Eight models start at $1,200/pair. They comprise a tower, three bookshelf monitors, a dedicated center channel speaker, a switchable monopole/bipole surround speaker, and two powered subwoofers at 150 watts and 300 watts.

An industrial design team developed a sleek contemporary look combining the wood and metal trim to fit in with a wide range of decorating styles, D’Appolito said.

An LCR incorporates a D’Appolito Array using dual 5.25-inch woofers arranged over and under a 1-inch silk dome tweeter to creates broad, even vertical and horizontal dispersion. The D’Appolito array is the basis for the eXpanding array used in Snell’s step-up XA Series .

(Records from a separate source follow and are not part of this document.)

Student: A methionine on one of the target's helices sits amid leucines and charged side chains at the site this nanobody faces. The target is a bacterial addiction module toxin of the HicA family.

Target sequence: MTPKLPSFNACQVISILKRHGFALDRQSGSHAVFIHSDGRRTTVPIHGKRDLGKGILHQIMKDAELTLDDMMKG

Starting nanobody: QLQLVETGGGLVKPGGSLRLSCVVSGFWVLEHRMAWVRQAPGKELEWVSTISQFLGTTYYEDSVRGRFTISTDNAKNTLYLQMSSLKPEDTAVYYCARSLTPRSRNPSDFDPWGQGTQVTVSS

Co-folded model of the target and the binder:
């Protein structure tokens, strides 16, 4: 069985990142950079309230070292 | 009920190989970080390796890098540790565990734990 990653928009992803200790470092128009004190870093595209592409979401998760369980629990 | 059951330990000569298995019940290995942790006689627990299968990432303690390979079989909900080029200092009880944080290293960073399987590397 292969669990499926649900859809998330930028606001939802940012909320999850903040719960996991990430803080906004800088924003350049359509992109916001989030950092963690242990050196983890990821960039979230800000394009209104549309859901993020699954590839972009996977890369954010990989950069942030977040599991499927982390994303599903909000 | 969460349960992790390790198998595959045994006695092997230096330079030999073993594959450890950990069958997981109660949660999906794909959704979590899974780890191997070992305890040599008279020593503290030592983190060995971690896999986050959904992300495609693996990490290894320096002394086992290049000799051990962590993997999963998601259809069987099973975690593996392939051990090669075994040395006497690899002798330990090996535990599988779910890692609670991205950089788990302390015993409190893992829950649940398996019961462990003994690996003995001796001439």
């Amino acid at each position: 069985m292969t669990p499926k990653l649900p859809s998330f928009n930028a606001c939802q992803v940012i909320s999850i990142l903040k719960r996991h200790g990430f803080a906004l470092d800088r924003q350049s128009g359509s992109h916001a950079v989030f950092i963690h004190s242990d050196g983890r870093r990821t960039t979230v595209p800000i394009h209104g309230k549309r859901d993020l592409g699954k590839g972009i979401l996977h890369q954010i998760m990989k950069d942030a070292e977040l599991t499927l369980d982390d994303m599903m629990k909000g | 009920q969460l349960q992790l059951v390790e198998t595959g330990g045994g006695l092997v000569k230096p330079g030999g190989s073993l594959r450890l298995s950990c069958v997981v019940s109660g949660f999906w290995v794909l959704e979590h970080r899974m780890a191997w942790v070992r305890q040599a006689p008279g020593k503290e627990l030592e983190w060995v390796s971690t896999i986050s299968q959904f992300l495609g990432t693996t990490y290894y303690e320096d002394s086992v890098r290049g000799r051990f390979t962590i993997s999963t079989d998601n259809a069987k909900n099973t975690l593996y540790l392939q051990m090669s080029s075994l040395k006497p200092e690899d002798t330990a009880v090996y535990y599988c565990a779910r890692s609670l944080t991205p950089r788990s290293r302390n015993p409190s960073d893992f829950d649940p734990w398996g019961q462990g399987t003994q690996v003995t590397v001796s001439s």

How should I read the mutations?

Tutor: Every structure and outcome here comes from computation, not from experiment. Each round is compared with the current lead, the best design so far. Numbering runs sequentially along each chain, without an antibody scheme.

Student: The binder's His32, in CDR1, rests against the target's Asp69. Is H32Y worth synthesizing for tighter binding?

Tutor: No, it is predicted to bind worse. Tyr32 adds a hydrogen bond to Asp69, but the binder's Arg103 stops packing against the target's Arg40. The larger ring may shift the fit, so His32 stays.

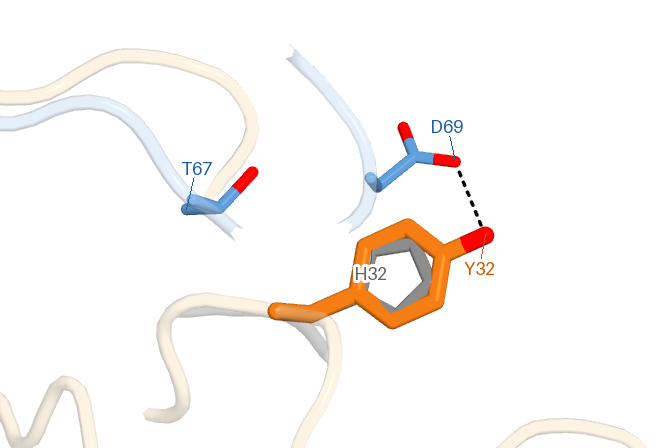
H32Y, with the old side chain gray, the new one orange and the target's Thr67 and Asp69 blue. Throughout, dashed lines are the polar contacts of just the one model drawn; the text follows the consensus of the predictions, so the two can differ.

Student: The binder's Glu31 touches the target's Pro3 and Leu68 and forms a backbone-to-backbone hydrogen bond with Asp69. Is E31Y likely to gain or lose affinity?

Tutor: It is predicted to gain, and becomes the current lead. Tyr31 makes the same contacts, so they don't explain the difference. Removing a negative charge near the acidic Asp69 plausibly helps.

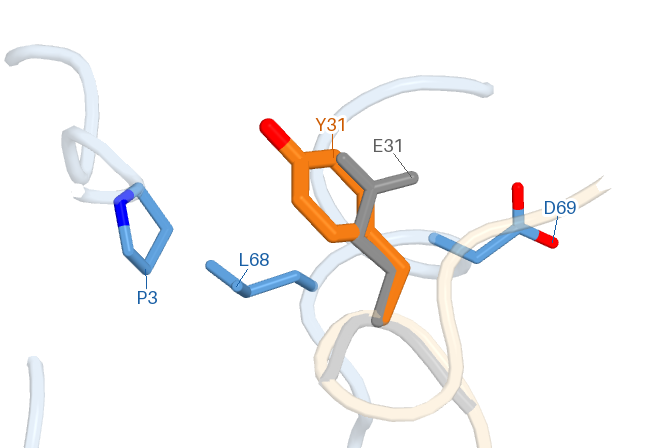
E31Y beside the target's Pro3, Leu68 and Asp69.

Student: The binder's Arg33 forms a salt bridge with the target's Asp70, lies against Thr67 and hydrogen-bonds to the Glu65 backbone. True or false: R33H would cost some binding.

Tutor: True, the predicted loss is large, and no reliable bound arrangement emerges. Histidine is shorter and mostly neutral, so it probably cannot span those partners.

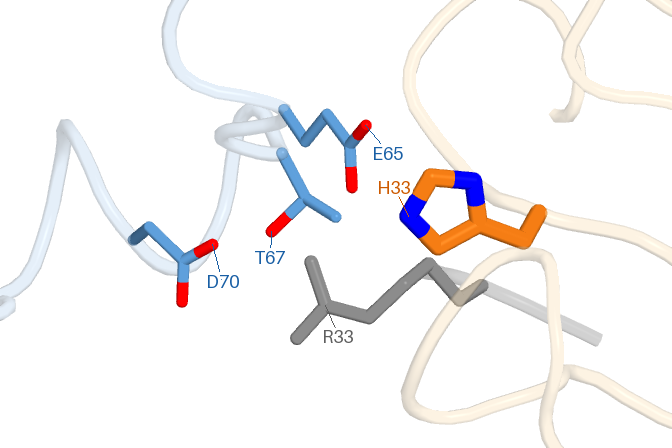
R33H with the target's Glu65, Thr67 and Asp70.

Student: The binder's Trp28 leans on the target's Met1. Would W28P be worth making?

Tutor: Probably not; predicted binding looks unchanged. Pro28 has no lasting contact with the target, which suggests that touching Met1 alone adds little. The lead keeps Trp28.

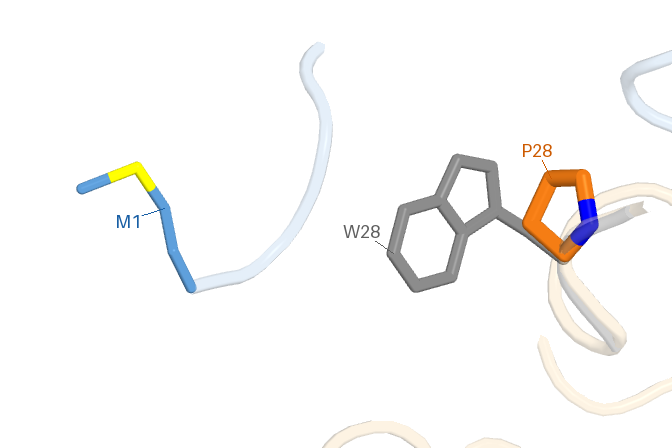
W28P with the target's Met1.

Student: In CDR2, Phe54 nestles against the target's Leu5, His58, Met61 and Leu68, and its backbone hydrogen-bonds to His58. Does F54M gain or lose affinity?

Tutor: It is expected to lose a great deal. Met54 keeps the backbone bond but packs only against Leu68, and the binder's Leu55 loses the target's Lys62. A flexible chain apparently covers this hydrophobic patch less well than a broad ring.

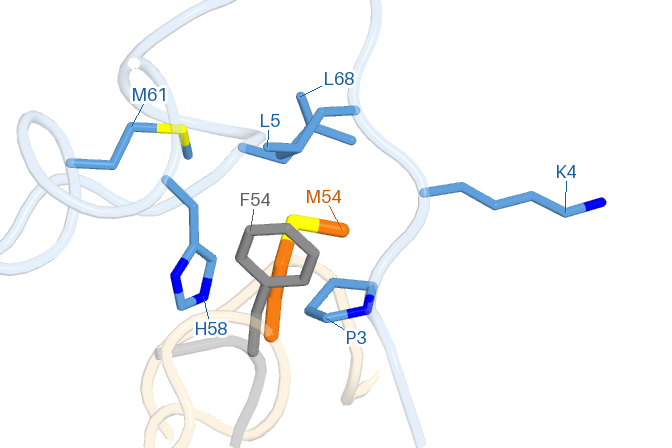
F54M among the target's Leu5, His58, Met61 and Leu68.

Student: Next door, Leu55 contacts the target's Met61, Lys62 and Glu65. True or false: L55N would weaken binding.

The dedicated surround speaker can be switched to function as either a monopole or a dipole.

Thiel: The company plans first-quarter availability of its first speaker designed for use with flat-panel video displays. The made-to-order two-way ViewPoint uses an aluminum cabinet whose length is trimmed to match the length of the customer’s display. Thiel also paints the cabinet to match the color of the display.

Like other Thiel speakers, ViewPoint uses coaxial, coplanar driver mounting. Other design elements eliminate wall-reflection cancellations said to mar the performance of almost all other wall-hanging speakers. ViewPoint mounts directly next to wall-hanging displays and hides the connecting wires and wall-mount bracket.

Pricing was unavailable.

Unizeal Sound Electronics: The Shinjuang City, Taiwan, company will unveil a pair of qwireless speakers at $99. The package includes a pair of 3-inch full-range speakers with built-in 10-watt amps, a signal range of 20 meters indoors and 50 meters outdoors, and battery box for eight AAA batteries delivering three to five hours of use.

Yamaha: Five audio channels from a single wall-hanging speaker is the promise of Yamaha’s Soundbeam speaker, which is 6-inches-tall and matches the width of a 50-inch plasma screen. About three dozen drivers, each with its own digital amp behind it, beam sound off the walls to reflect surround channels toward the listeners. It will be available sometime this year at a price expected to be far below a $40,000 single-speaker surround system from Pioneer.

The Yamaha-developed technology also delivers an added benefit. When a plasma screen is in split-screen mode, viewers on the left will hear only the left-screen audio, while viewers on the right will hear only the right-screen audio.